A control rod is a rod, plate, or tube used to control the power of a nuclear reactor. By absorbing neutrons, a control rod prevents the neutrons from causing further fissions. Control rods are used to control the amount of energy emission in a nuclear reactor. When a control rod is in normal operating position, it is not in any contact with the fuel element. The amount of area submitted to the fuel element is what is used to control the amount of fissions occurring.

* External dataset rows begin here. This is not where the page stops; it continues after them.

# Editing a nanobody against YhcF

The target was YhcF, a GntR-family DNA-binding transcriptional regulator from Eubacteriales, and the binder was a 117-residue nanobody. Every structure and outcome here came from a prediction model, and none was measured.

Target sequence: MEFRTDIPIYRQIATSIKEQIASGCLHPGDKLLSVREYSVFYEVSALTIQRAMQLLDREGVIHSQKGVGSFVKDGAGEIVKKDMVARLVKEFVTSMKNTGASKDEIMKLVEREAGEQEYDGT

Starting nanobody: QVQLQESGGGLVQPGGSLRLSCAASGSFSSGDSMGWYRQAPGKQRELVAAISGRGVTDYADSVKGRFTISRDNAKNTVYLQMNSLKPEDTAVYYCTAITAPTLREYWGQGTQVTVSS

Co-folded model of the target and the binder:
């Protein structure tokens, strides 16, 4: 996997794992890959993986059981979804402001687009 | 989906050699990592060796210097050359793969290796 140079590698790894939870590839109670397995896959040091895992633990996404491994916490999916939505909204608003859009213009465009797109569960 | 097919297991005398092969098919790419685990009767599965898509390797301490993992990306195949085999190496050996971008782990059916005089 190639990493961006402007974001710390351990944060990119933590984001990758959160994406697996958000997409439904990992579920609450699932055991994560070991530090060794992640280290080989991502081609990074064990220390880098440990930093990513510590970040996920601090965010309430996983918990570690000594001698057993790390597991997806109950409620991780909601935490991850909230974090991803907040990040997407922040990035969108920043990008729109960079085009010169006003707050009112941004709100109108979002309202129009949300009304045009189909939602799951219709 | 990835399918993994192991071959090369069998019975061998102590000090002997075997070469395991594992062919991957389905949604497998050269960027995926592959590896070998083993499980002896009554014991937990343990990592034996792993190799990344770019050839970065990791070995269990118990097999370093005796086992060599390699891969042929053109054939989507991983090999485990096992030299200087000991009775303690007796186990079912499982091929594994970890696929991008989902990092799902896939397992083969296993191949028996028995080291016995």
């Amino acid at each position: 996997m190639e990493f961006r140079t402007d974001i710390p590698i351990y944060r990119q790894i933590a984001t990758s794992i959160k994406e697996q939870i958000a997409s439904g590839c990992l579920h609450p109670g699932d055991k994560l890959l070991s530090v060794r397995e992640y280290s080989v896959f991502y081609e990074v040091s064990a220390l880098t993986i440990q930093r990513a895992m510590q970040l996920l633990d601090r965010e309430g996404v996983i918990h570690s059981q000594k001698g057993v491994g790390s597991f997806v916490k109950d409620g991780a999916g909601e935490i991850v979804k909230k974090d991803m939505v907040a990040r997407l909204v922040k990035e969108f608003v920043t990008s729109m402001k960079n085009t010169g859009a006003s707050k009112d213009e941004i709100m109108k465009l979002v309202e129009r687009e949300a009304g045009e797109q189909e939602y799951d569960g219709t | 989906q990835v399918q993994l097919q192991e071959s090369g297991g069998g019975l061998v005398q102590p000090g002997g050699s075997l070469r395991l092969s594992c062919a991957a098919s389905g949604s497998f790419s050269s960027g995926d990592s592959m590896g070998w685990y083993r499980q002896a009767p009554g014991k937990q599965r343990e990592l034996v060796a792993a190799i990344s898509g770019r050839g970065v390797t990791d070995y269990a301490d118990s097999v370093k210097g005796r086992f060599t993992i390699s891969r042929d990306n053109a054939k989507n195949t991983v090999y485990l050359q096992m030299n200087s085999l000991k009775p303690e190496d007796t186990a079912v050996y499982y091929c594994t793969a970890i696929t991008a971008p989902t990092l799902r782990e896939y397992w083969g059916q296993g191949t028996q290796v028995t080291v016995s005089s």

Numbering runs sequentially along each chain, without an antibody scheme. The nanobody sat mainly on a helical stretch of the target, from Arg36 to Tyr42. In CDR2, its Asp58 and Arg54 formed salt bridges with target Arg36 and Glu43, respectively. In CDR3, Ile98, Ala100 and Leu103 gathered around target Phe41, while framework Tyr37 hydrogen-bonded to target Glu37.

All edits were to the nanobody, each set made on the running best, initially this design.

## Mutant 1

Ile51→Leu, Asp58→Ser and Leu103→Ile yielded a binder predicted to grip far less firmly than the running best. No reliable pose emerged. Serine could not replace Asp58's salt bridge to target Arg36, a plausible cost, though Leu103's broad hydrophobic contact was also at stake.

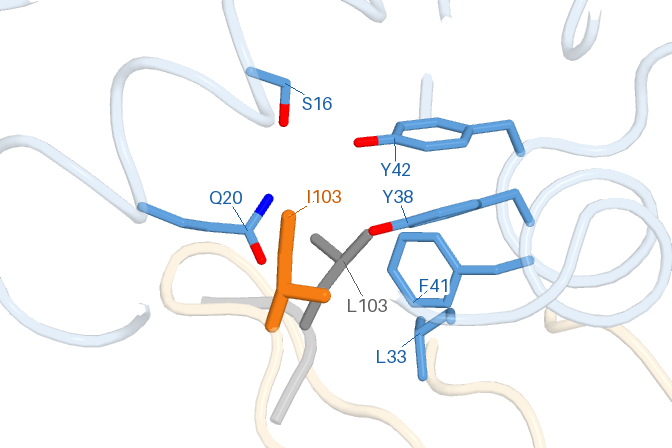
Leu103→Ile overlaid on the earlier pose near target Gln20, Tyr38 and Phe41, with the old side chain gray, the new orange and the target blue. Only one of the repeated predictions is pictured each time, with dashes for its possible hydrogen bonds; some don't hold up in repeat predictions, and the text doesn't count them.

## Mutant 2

By fully inserting the control rod, a reactor is shut down, since all nuclear fission is prevented (NRC: Glossary – Control Rod).
Figure 5: Control Rod positions in a Nuclear Reactor.

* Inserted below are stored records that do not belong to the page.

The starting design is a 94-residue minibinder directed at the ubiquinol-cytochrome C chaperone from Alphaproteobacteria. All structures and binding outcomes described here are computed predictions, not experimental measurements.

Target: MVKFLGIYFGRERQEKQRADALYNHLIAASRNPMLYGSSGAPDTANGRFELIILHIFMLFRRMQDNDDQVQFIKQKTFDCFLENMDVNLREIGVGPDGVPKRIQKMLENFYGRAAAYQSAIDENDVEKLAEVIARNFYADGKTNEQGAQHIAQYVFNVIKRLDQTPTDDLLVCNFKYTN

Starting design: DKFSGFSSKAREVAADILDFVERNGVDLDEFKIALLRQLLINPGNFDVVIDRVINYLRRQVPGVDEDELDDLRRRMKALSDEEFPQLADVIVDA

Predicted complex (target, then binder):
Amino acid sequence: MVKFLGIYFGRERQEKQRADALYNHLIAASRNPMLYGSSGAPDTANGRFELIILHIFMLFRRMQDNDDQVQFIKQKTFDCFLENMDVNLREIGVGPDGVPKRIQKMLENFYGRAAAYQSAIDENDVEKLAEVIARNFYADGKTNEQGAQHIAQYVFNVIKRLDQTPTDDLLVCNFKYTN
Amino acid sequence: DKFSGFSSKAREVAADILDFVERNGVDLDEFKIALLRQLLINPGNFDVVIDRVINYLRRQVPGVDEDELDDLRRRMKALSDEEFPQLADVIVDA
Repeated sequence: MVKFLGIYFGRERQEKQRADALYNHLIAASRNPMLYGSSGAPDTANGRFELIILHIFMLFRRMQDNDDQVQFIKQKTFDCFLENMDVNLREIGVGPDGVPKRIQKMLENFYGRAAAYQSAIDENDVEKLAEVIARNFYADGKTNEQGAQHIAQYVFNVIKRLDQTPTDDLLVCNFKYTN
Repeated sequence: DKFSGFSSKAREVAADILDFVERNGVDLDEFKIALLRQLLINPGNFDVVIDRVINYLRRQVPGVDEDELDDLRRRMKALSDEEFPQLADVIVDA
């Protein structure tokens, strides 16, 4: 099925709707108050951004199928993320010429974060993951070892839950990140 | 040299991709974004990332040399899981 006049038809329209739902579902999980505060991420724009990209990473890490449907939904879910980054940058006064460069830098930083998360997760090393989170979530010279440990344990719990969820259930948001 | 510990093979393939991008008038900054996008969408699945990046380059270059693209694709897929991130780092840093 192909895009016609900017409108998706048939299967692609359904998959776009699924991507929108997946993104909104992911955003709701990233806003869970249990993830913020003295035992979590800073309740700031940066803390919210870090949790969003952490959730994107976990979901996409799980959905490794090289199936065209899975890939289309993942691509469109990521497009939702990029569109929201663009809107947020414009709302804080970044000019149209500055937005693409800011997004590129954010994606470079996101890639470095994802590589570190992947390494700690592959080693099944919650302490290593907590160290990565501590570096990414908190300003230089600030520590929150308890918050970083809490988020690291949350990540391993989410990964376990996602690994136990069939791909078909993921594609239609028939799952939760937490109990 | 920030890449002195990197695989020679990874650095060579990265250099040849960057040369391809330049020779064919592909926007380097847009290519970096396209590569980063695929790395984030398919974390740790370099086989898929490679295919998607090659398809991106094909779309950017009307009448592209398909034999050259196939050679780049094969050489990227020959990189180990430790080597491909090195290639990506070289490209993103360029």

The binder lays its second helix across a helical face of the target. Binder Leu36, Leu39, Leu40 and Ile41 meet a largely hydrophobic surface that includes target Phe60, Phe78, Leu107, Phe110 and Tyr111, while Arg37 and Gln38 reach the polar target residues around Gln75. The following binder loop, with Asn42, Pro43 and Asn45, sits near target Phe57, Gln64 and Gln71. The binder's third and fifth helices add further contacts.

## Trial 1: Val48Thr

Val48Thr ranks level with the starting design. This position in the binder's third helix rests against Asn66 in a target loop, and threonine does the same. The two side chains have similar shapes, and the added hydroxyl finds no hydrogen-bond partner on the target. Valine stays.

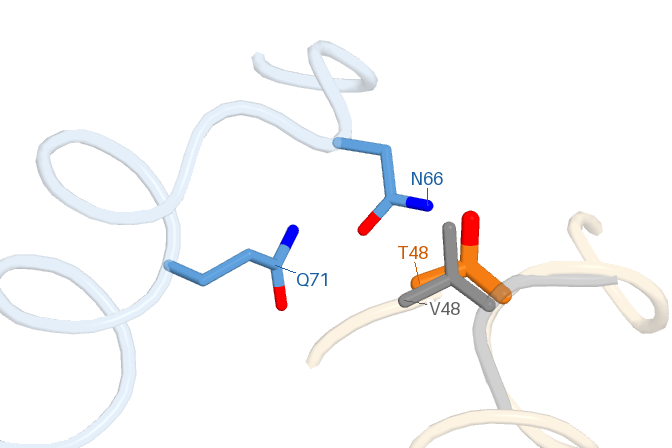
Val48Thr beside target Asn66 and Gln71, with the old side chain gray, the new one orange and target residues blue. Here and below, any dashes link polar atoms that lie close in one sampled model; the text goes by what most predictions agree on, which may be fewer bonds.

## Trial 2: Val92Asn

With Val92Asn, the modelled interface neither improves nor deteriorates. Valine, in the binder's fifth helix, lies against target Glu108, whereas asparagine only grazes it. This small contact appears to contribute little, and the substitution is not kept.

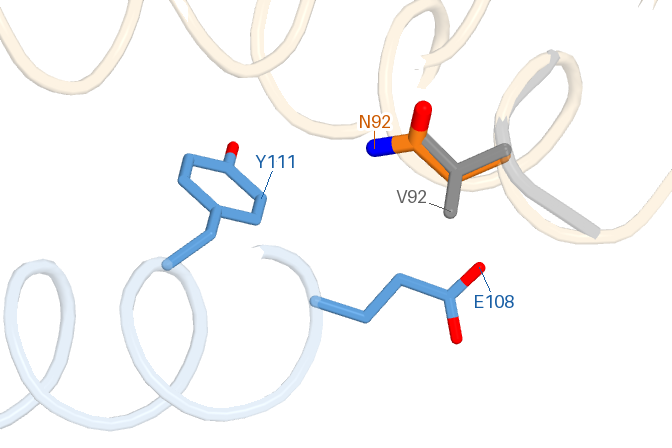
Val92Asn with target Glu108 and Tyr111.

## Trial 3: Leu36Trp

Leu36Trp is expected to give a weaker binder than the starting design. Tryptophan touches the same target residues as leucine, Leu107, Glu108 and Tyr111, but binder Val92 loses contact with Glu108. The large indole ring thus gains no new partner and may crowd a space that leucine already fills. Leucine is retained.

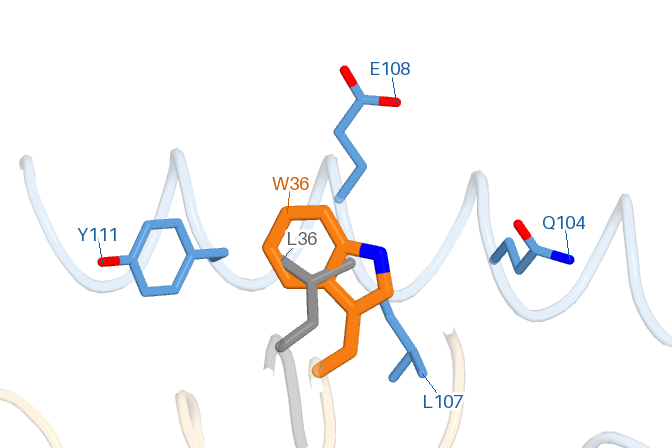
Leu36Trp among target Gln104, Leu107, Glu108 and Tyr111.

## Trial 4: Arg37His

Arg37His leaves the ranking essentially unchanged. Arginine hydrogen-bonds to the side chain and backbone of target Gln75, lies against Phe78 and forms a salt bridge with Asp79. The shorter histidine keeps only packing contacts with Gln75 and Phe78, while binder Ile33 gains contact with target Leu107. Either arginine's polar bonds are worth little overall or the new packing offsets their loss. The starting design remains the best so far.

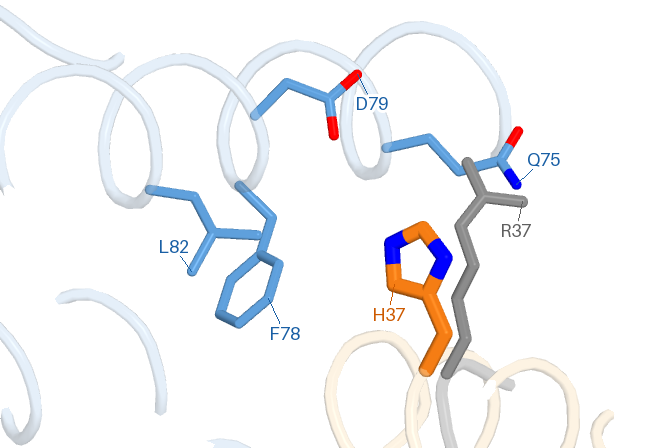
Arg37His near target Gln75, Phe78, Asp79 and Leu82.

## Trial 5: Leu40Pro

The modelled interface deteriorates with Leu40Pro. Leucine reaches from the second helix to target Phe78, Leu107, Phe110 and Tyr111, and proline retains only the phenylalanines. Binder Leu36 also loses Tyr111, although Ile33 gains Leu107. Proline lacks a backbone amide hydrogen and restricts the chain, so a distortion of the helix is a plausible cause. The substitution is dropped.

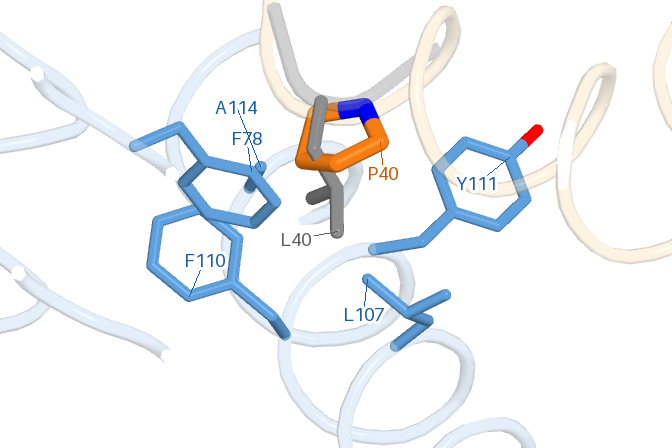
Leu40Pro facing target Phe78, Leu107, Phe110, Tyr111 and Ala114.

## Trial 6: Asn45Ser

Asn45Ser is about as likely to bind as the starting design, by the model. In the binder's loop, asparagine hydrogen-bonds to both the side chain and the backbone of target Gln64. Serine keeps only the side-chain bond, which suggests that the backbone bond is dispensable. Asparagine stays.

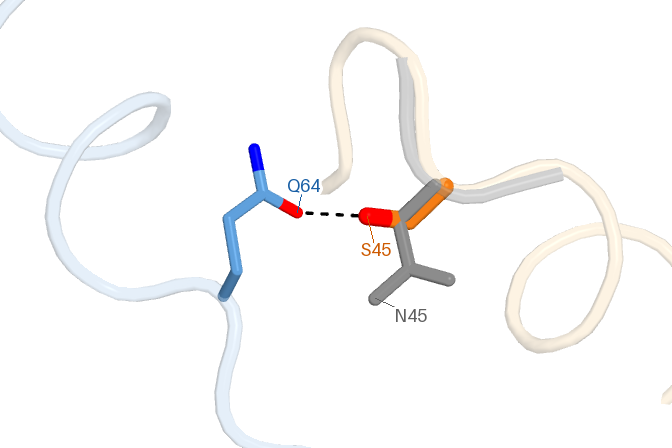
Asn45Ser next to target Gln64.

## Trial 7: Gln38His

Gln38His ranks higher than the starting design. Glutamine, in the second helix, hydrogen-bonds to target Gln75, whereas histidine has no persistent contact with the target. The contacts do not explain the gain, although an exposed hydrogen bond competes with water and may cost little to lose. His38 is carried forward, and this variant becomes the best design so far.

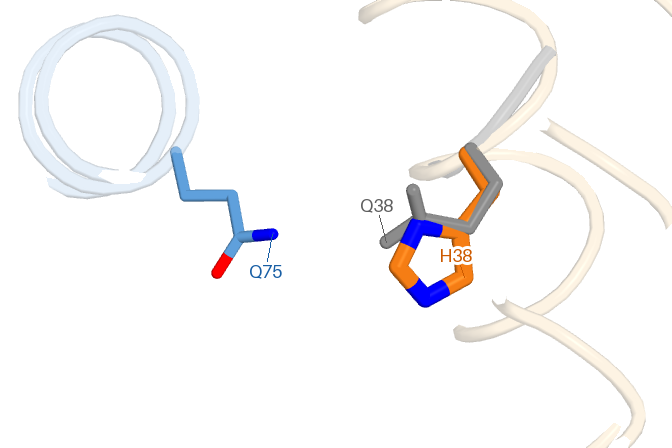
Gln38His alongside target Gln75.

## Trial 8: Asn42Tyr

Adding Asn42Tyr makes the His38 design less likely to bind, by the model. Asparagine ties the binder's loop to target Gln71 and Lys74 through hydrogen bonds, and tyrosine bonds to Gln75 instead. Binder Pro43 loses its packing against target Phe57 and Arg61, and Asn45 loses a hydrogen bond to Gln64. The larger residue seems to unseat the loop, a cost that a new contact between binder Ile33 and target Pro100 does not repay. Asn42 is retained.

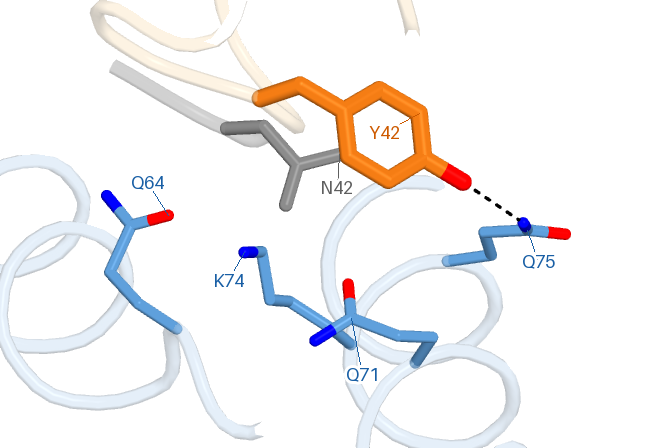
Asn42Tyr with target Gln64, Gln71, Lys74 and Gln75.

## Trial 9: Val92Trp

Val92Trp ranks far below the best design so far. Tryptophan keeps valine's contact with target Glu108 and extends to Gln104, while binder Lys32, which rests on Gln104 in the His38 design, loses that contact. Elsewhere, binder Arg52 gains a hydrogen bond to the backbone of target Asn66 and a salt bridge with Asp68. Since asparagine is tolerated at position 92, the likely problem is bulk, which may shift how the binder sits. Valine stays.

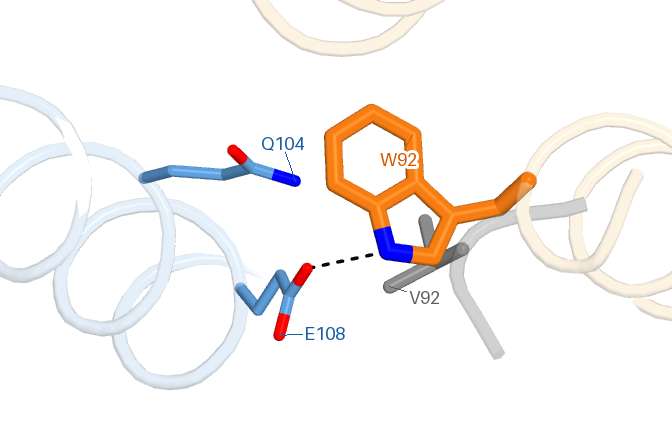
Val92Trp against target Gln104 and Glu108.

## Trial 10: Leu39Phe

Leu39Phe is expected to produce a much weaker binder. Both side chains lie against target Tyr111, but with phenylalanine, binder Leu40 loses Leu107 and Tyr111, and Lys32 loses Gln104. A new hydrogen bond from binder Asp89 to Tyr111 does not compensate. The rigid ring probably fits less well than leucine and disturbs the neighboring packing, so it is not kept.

The material of a control rod must be capable of absorbing the stray neutrons that cause nuclear fission. The rods can contain elements such as silver, indium, cadmium, boron, or hafnium. The nuclear reactor uses an automated system to control the location of the control rods in the reactor core, and thus alter the nuclear fission rate.
Aumiller, David. "Heat Transfer and Fluid Flow in Nuclear Reactors." University of Pittsburgh, Pittsburgh.
Esposito, Vinny. "Heat Transfer and Fluid Flow in Nuclear Reactors." University of Pittsburgh, Pittsburgh.
“NRC: Glossary – Control Rod” nrc.com. 26 June 2007. U.S. NRC 05 Dec. 2007
Todreas, Neil E., and Mujid S. Kazimi. Nuclear Systems I. New York: Taylor & Francis, 1990. 1-34.